» **GOAL OF THE EXERCISE**
All of the data should be given again word for word, though the images are to be left out.

*** SUPPLIED INFORMATION ***

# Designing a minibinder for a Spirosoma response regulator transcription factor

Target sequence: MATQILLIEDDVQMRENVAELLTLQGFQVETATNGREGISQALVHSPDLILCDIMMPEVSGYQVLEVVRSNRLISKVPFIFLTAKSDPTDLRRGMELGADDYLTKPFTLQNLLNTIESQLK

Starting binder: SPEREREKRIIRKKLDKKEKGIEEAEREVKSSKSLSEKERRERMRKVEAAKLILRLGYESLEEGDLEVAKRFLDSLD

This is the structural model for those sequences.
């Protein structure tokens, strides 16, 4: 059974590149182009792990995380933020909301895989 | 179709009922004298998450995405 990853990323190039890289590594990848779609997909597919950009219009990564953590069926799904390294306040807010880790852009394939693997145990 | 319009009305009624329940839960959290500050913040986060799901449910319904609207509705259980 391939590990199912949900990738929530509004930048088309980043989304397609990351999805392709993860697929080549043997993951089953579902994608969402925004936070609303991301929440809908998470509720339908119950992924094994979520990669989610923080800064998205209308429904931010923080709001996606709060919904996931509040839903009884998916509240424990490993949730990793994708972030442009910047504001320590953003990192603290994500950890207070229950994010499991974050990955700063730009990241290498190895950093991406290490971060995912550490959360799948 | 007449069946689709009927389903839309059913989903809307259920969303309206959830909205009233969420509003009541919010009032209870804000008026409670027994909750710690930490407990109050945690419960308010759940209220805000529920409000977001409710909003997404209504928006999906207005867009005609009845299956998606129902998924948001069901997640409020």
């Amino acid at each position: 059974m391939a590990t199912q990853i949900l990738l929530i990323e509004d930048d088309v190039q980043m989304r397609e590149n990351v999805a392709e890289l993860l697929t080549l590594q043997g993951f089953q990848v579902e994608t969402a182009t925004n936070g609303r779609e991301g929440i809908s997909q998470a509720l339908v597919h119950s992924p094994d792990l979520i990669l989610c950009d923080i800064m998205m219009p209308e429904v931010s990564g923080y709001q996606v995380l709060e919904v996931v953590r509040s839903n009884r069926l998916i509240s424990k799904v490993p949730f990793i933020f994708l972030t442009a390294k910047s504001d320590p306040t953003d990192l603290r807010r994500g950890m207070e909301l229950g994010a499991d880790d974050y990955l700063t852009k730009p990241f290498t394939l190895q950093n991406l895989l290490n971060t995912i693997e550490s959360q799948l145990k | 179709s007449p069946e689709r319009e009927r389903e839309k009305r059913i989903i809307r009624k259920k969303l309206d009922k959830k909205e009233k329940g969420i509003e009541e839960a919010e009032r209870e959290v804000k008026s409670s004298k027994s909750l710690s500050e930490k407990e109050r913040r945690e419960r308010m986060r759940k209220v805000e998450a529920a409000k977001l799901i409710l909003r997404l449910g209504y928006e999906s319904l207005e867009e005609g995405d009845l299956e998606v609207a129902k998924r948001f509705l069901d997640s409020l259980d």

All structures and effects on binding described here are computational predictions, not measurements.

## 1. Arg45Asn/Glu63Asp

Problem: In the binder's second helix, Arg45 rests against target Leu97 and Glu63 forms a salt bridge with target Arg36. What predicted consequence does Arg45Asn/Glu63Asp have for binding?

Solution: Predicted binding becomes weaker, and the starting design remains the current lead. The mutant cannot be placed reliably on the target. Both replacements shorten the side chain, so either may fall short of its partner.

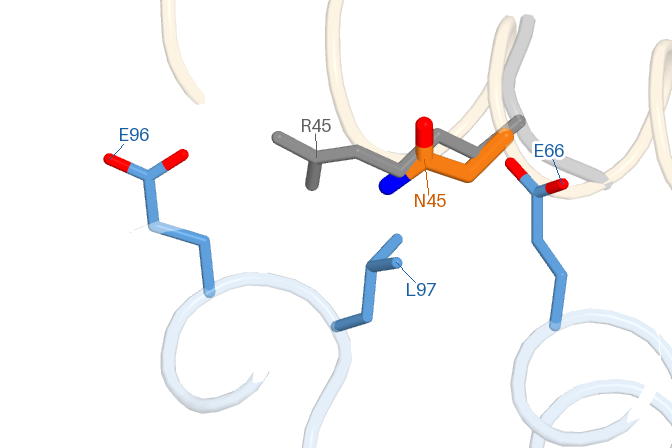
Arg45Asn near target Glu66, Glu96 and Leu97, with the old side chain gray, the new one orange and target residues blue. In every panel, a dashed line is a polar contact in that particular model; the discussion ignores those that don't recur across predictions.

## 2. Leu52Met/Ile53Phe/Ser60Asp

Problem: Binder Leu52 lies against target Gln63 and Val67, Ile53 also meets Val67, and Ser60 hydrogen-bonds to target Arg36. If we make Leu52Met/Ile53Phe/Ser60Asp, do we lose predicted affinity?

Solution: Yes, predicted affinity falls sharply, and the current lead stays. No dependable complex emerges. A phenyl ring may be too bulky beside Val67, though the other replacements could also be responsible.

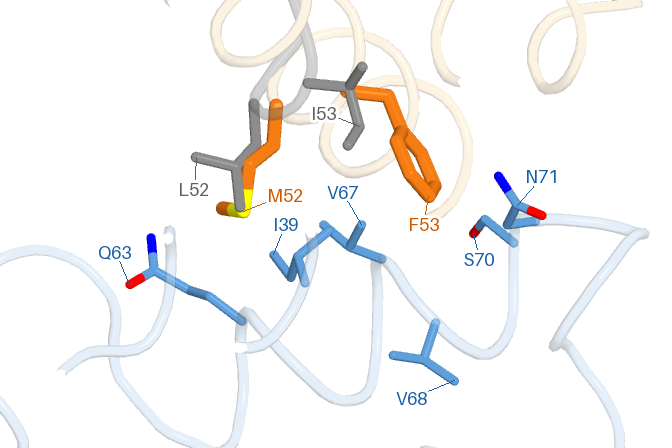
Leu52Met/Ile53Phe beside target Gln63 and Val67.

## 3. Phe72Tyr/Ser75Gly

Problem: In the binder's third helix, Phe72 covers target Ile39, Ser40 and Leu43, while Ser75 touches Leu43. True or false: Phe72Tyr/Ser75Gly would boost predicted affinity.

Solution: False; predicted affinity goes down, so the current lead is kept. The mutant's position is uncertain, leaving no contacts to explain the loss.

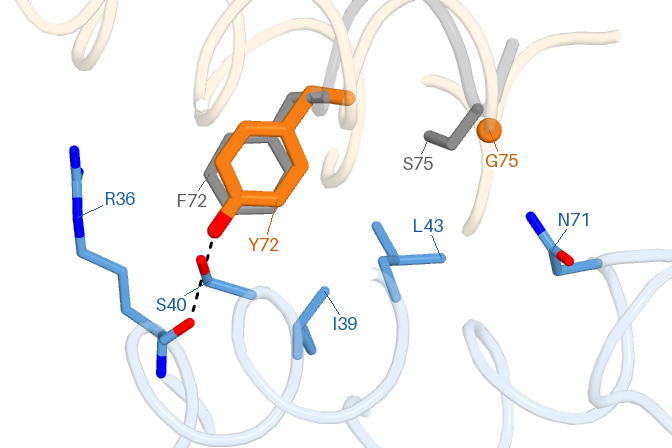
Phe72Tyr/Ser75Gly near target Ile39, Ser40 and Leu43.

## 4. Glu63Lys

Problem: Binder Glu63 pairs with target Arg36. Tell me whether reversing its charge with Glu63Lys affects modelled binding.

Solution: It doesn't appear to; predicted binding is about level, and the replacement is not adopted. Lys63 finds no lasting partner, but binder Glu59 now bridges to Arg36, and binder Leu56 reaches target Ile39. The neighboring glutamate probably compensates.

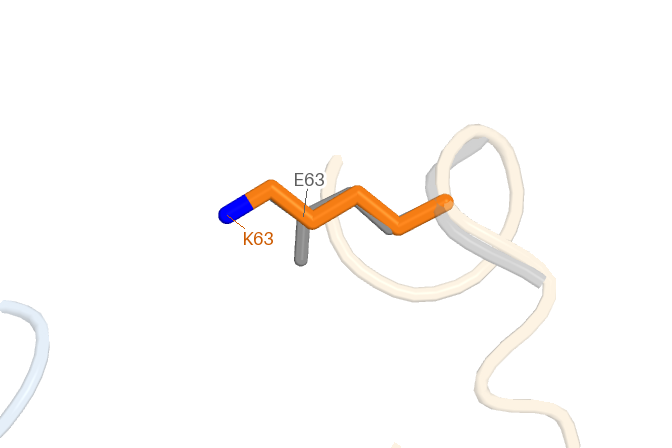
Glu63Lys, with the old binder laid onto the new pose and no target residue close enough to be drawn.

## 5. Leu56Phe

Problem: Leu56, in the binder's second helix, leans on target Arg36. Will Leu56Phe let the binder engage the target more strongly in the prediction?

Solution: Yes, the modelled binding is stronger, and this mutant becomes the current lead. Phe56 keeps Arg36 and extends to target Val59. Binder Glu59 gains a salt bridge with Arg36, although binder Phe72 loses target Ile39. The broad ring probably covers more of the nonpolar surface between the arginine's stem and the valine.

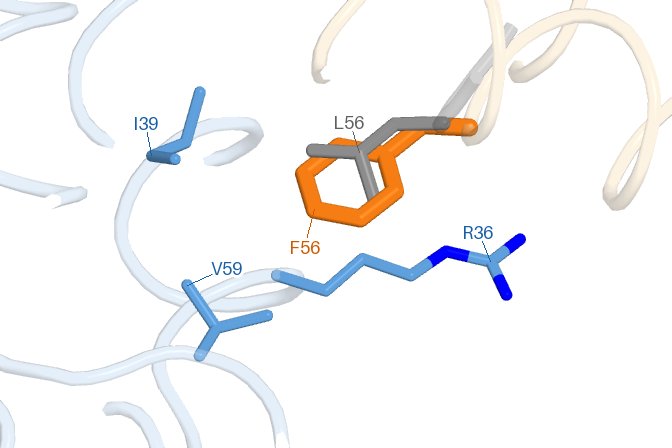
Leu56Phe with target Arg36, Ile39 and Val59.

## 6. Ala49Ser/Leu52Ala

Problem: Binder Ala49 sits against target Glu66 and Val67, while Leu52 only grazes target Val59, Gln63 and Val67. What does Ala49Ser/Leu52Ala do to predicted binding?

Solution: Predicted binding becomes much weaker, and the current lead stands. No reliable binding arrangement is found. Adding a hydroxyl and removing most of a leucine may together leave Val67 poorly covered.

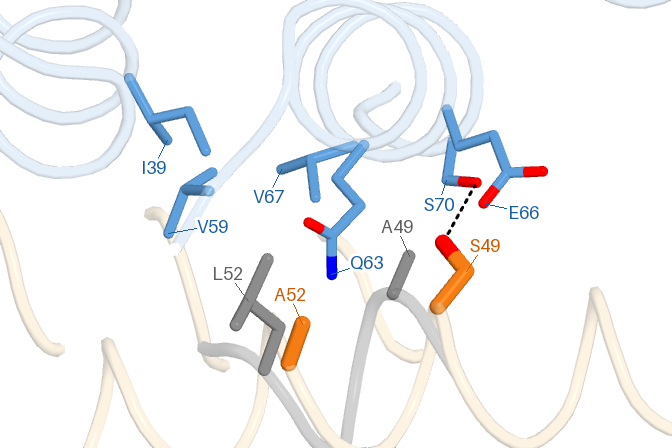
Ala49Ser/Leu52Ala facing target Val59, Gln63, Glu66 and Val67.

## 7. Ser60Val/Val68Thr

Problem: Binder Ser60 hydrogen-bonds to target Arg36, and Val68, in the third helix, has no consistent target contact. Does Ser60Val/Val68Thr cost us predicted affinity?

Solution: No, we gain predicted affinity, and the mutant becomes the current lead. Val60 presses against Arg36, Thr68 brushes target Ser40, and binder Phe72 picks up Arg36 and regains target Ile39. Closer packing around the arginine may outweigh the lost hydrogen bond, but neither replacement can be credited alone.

*** End of SUPPLIED INFORMATION ***

» **TASK ANSWER**
# Designing a minibinder for a Spirosoma response regulator transcription factor

Target sequence: MATQILLIEDDVQMRENVAELLTLQGFQVETATNGREGISQALVHSPDLILCDIMMPEVSGYQVLEVVRSNRLISKVPFIFLTAKSDPTDLRRGMELGADDYLTKPFTLQNLLNTIESQLK

Starting binder: SPEREREKRIIRKKLDKKEKGIEEAEREVKSSKSLSEKERRERMRKVEAAKLILRLGYESLEEGDLEVAKRFLDSLD

This is the structural model for those sequences.
């Protein structure tokens, strides 16, 4: 059974590149182009792990995380933020909301895989 | 179709009922004298998450995405 990853990323190039890289590594990848779609997909597919950009219009990564953590069926799904390294306040807010880790852009394939693997145990 | 319009009305009624329940839960959290500050913040986060799901449910319904609207509705259980 391939590990199912949900990738929530509004930048088309980043989304397609990351999805392709993860697929080549043997993951089953579902994608969402925004936070609303991301929440809908998470509720339908119950992924094994979520990669989610923080800064998205209308429904931010923080709001996606709060919904996931509040839903009884998916509240424990490993949730990793994708972030442009910047504001320590953003990192603290994500950890207070229950994010499991974050990955700063730009990241290498190895950093991406290490971060995912550490959360799948 | 007449069946689709009927389903839309059913989903809307259920969303309206959830909205009233969420509003009541919010009032209870804000008026409670027994909750710690930490407990109050945690419960308010759940209220805000529920409000977001409710909003997404209504928006999906207005867009005609009845299956998606129902998924948001069901997640409020």
């Amino acid at each position: 059974m391939a590990t199912q990853i949900l990738l929530i990323e509004d930048d088309v190039q980043m989304r397609e590149n990351v999805a392709e890289l993860l697929t080549l590594q043997g993951f089953q990848v579902e994608t969402a182009t925004n936070g609303r779609e991301g929440i809908s997909q998470a509720l339908v597919h119950s992924p094994d792990l979520i990669l989610c950009d923080i800064m998205m219009p209308e429904v931010s990564g923080y709001q996606v995380l709060e919904v996931v953590r509040s839903n009884r069926l998916i509240s424990k799904v490993p949730f990793i933020f994708l972030t442009a390294k910047s504001d320590p306040t953003d990192l603290r807010r994500g950890m207070e909301l229950g994010a499991d880790d974050y990955l700063t852009k730009p990241f290498t394939l190895q950093n991406l895989l290490n971060t995912i693997e550490s959360q799948l145990k | 179709s007449p069946e689709r319009e009927r389903e839309k009305r059913i989903i809307r009624k259920k969303l309206d009922k959830k909205e009233k329940g969420i509003e009541e839960a919010e009032r209870e959290v804000k008026s409670s004298k027994s909750l710690s500050e930490k407990e109050r913040r945690e419960r308010m986060r759940k209220v805000e998450a529920a409000k977001l799901i409710l909003r997404l449910g209504y928006e999906s319904l207005e867009e005609g995405d009845l299956e998606v609207a129902k998924r948001f509705l069901d997640s409020l259980d």

All structures and effects on binding described here are computational predictions, not measurements.

## 1. Arg45Asn/Glu63Asp

Problem: In the binder's second helix, Arg45 rests against target Leu97 and Glu63 forms a salt bridge with target Arg36. What predicted consequence does Arg45Asn/Glu63Asp have for binding?

Solution: Predicted binding becomes weaker, and the starting design remains the current lead. The mutant cannot be placed reliably on the target. Both replacements shorten the side chain, so either may fall short of its partner.

Arg45Asn near target Glu66, Glu96 and Leu97, with the old side chain gray, the new one orange and target residues blue. In every panel, a dashed line is a polar contact in that particular model; the discussion ignores those that don't recur across predictions.

## 2. Leu52Met/Ile53Phe/Ser60Asp

Problem: Binder Leu52 lies against target Gln63 and Val67, Ile53 also meets Val67, and Ser60 hydrogen-bonds to target Arg36. If we make Leu52Met/Ile53Phe/Ser60Asp, do we lose predicted affinity?

Solution: Yes, predicted affinity falls sharply, and the current lead stays. No dependable complex emerges. A phenyl ring may be too bulky beside Val67, though the other replacements could also be responsible.

Leu52Met/Ile53Phe beside target Gln63 and Val67.

## 3. Phe72Tyr/Ser75Gly

Problem: In the binder's third helix, Phe72 covers target Ile39, Ser40 and Leu43, while Ser75 touches Leu43. True or false: Phe72Tyr/Ser75Gly would boost predicted affinity.

Solution: False; predicted affinity goes down, so the current lead is kept. The mutant's position is uncertain, leaving no contacts to explain the loss.

Phe72Tyr/Ser75Gly near target Ile39, Ser40 and Leu43.

## 4. Glu63Lys

Problem: Binder Glu63 pairs with target Arg36. Tell me whether reversing its charge with Glu63Lys affects modelled binding.

Solution: It doesn't appear to; predicted binding is about level, and the replacement is not adopted. Lys63 finds no lasting partner, but binder Glu59 now bridges to Arg36, and binder Leu56 reaches target Ile39. The neighboring glutamate probably compensates.

Glu63Lys, with the old binder laid onto the new pose and no target residue close enough to be drawn.

## 5. Leu56Phe

Problem: Leu56, in the binder's second helix, leans on target Arg36. Will Leu56Phe let the binder engage the target more strongly in the prediction?

Solution: Yes, the modelled binding is stronger, and this mutant becomes the current lead. Phe56 keeps Arg36 and extends to target Val59. Binder Glu59 gains a salt bridge with Arg36, although binder Phe72 loses target Ile39. The broad ring probably covers more of the nonpolar surface between the arginine's stem and the valine.

Leu56Phe with target Arg36, Ile39 and Val59.

## 6. Ala49Ser/Leu52Ala

Problem: Binder Ala49 sits against target Glu66 and Val67, while Leu52 only grazes target Val59, Gln63 and Val67. What does Ala49Ser/Leu52Ala do to predicted binding?

Solution: Predicted binding becomes much weaker, and the current lead stands. No reliable binding arrangement is found. Adding a hydroxyl and removing most of a leucine may together leave Val67 poorly covered.

Ala49Ser/Leu52Ala facing target Val59, Gln63, Glu66 and Val67.

## 7. Ser60Val/Val68Thr

Problem: Binder Ser60 hydrogen-bonds to target Arg36, and Val68, in the third helix, has no consistent target contact. Does Ser60Val/Val68Thr cost us predicted affinity?

Solution: No, we gain predicted affinity, and the mutant becomes the current lead. Val60 presses against Arg36, Thr68 brushes target Ser40, and binder Phe72 picks up Arg36 and regains target Ile39. Closer packing around the arginine may outweigh the lost hydrogen bond, but neither replacement can be credited alone.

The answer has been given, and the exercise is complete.